— Work required —
Please reproduce the data exactly, excluding any pictures it contains.

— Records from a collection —
%%

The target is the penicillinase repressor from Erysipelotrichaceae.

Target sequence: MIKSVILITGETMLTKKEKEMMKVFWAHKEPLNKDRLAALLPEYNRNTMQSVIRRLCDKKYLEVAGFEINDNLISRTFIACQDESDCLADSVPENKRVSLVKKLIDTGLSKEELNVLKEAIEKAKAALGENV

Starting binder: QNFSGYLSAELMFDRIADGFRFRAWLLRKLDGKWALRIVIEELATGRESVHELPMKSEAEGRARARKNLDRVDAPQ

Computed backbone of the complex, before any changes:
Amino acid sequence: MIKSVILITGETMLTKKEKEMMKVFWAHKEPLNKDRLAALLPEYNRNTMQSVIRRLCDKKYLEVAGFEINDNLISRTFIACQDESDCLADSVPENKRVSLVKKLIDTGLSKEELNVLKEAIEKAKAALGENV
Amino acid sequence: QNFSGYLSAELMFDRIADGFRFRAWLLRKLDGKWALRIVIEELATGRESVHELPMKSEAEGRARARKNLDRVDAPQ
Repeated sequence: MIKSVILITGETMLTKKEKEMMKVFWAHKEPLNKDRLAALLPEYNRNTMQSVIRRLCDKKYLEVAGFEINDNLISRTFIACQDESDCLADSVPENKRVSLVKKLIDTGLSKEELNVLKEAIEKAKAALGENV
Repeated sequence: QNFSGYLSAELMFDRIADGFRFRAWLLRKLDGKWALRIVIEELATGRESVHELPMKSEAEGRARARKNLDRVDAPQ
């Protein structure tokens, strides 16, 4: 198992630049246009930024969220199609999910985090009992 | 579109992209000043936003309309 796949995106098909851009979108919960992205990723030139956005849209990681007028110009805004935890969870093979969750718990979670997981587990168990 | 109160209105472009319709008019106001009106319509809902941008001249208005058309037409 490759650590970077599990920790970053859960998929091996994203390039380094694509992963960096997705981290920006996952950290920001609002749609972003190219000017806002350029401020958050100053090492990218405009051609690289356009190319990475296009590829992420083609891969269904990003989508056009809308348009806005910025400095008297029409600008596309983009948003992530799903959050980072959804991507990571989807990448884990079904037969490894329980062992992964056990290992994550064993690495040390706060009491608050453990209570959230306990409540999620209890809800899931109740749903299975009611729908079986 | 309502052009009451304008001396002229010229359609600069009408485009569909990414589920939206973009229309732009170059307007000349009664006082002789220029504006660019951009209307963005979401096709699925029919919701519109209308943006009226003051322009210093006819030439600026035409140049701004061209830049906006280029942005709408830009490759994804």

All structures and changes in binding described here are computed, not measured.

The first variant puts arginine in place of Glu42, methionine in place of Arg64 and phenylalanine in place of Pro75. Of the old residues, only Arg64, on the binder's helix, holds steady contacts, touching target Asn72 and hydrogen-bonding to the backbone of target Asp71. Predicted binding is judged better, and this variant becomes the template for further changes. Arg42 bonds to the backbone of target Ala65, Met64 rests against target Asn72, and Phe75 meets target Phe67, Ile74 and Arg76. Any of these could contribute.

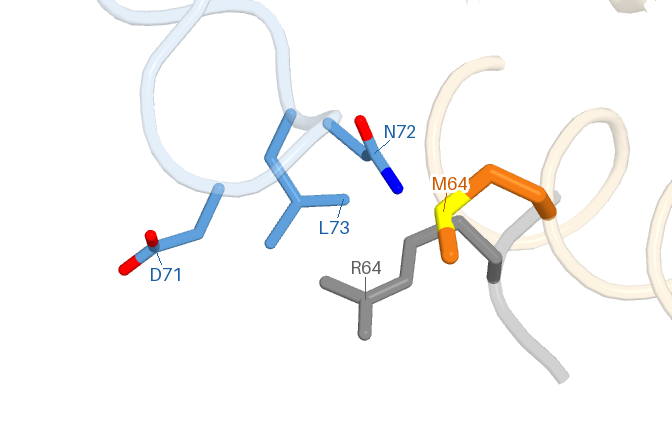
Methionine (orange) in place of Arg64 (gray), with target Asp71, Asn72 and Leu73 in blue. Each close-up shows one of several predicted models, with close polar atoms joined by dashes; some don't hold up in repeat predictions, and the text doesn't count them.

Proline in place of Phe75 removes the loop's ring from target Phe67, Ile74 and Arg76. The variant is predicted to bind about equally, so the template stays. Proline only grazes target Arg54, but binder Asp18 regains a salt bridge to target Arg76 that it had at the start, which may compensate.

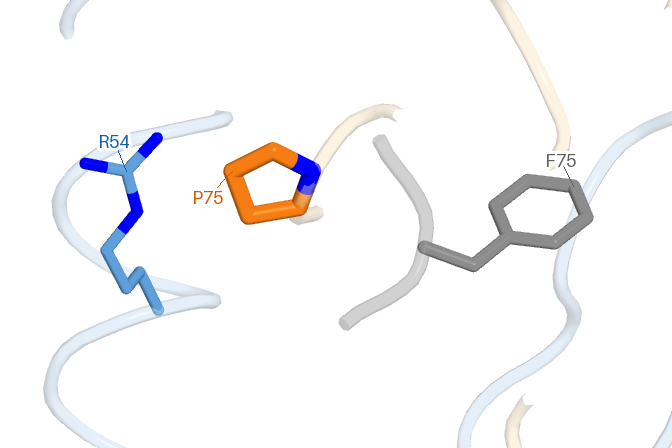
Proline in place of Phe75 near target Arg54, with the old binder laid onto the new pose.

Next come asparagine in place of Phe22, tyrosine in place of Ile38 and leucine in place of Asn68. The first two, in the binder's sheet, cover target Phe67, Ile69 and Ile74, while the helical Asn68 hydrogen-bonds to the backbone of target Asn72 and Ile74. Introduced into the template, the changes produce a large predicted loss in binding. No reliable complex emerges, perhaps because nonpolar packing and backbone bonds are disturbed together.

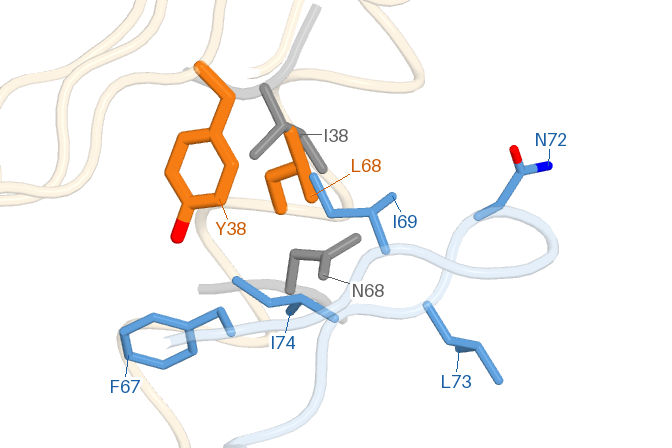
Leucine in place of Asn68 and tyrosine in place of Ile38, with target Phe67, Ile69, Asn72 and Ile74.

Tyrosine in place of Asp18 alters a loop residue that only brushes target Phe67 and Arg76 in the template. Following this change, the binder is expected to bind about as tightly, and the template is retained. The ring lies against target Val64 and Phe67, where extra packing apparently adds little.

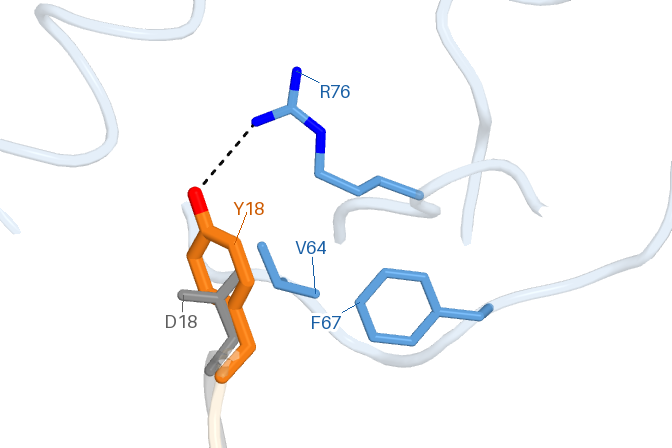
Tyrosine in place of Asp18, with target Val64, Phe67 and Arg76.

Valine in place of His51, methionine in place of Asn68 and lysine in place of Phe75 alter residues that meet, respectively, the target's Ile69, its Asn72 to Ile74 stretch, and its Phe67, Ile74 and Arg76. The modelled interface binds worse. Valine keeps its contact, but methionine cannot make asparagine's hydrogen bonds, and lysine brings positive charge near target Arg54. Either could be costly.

%%

— Solution to this task —
The target is the penicillinase repressor from Erysipelotrichaceae.

Target sequence: MIKSVILITGETMLTKKEKEMMKVFWAHKEPLNKDRLAALLPEYNRNTMQSVIRRLCDKKYLEVAGFEINDNLISRTFIACQDESDCLADSVPENKRVSLVKKLIDTGLSKEELNVLKEAIEKAKAALGENV

Starting binder: QNFSGYLSAELMFDRIADGFRFRAWLLRKLDGKWALRIVIEELATGRESVHELPMKSEAEGRARARKNLDRVDAPQ

Computed backbone of the complex, before any changes:
Amino acid sequence: MIKSVILITGETMLTKKEKEMMKVFWAHKEPLNKDRLAALLPEYNRNTMQSVIRRLCDKKYLEVAGFEINDNLISRTFIACQDESDCLADSVPENKRVSLVKKLIDTGLSKEELNVLKEAIEKAKAALGENV
Amino acid sequence: QNFSGYLSAELMFDRIADGFRFRAWLLRKLDGKWALRIVIEELATGRESVHELPMKSEAEGRARARKNLDRVDAPQ
Repeated sequence: MIKSVILITGETMLTKKEKEMMKVFWAHKEPLNKDRLAALLPEYNRNTMQSVIRRLCDKKYLEVAGFEINDNLISRTFIACQDESDCLADSVPENKRVSLVKKLIDTGLSKEELNVLKEAIEKAKAALGENV
Repeated sequence: QNFSGYLSAELMFDRIADGFRFRAWLLRKLDGKWALRIVIEELATGRESVHELPMKSEAEGRARARKNLDRVDAPQ
């Protein structure tokens, strides 16, 4: 198992630049246009930024969220199609999910985090009992 | 579109992209000043936003309309 796949995106098909851009979108919960992205990723030139956005849209990681007028110009805004935890969870093979969750718990979670997981587990168990 | 109160209105472009319709008019106001009106319509809902941008001249208005058309037409 490759650590970077599990920790970053859960998929091996994203390039380094694509992963960096997705981290920006996952950290920001609002749609972003190219000017806002350029401020958050100053090492990218405009051609690289356009190319990475296009590829992420083609891969269904990003989508056009809308348009806005910025400095008297029409600008596309983009948003992530799903959050980072959804991507990571989807990448884990079904037969490894329980062992992964056990290992994550064993690495040390706060009491608050453990209570959230306990409540999620209890809800899931109740749903299975009611729908079986 | 309502052009009451304008001396002229010229359609600069009408485009569909990414589920939206973009229309732009170059307007000349009664006082002789220029504006660019951009209307963005979401096709699925029919919701519109209308943006009226003051322009210093006819030439600026035409140049701004061209830049906006280029942005709408830009490759994804």

All structures and changes in binding described here are computed, not measured.

The first variant puts arginine in place of Glu42, methionine in place of Arg64 and phenylalanine in place of Pro75. Of the old residues, only Arg64, on the binder's helix, holds steady contacts, touching target Asn72 and hydrogen-bonding to the backbone of target Asp71. Predicted binding is judged better, and this variant becomes the template for further changes. Arg42 bonds to the backbone of target Ala65, Met64 rests against target Asn72, and Phe75 meets target Phe67, Ile74 and Arg76. Any of these could contribute.

Methionine (orange) in place of Arg64 (gray), with target Asp71, Asn72 and Leu73 in blue. Each close-up shows one of several predicted models, with close polar atoms joined by dashes; some don't hold up in repeat predictions, and the text doesn't count them.

Proline in place of Phe75 removes the loop's ring from target Phe67, Ile74 and Arg76. The variant is predicted to bind about equally, so the template stays. Proline only grazes target Arg54, but binder Asp18 regains a salt bridge to target Arg76 that it had at the start, which may compensate.

Proline in place of Phe75 near target Arg54, with the old binder laid onto the new pose.

Next come asparagine in place of Phe22, tyrosine in place of Ile38 and leucine in place of Asn68. The first two, in the binder's sheet, cover target Phe67, Ile69 and Ile74, while the helical Asn68 hydrogen-bonds to the backbone of target Asn72 and Ile74. Introduced into the template, the changes produce a large predicted loss in binding. No reliable complex emerges, perhaps because nonpolar packing and backbone bonds are disturbed together.

Leucine in place of Asn68 and tyrosine in place of Ile38, with target Phe67, Ile69, Asn72 and Ile74.

Tyrosine in place of Asp18 alters a loop residue that only brushes target Phe67 and Arg76 in the template. Following this change, the binder is expected to bind about as tightly, and the template is retained. The ring lies against target Val64 and Phe67, where extra packing apparently adds little.

Tyrosine in place of Asp18, with target Val64, Phe67 and Arg76.

Valine in place of His51, methionine in place of Asn68 and lysine in place of Phe75 alter residues that meet, respectively, the target's Ile69, its Asn72 to Ile74 stretch, and its Phe67, Ile74 and Arg76. The modelled interface binds worse. Valine keeps its contact, but methionine cannot make asparagine's hydrogen bonds, and lysine brings positive charge near target Arg54. Either could be costly.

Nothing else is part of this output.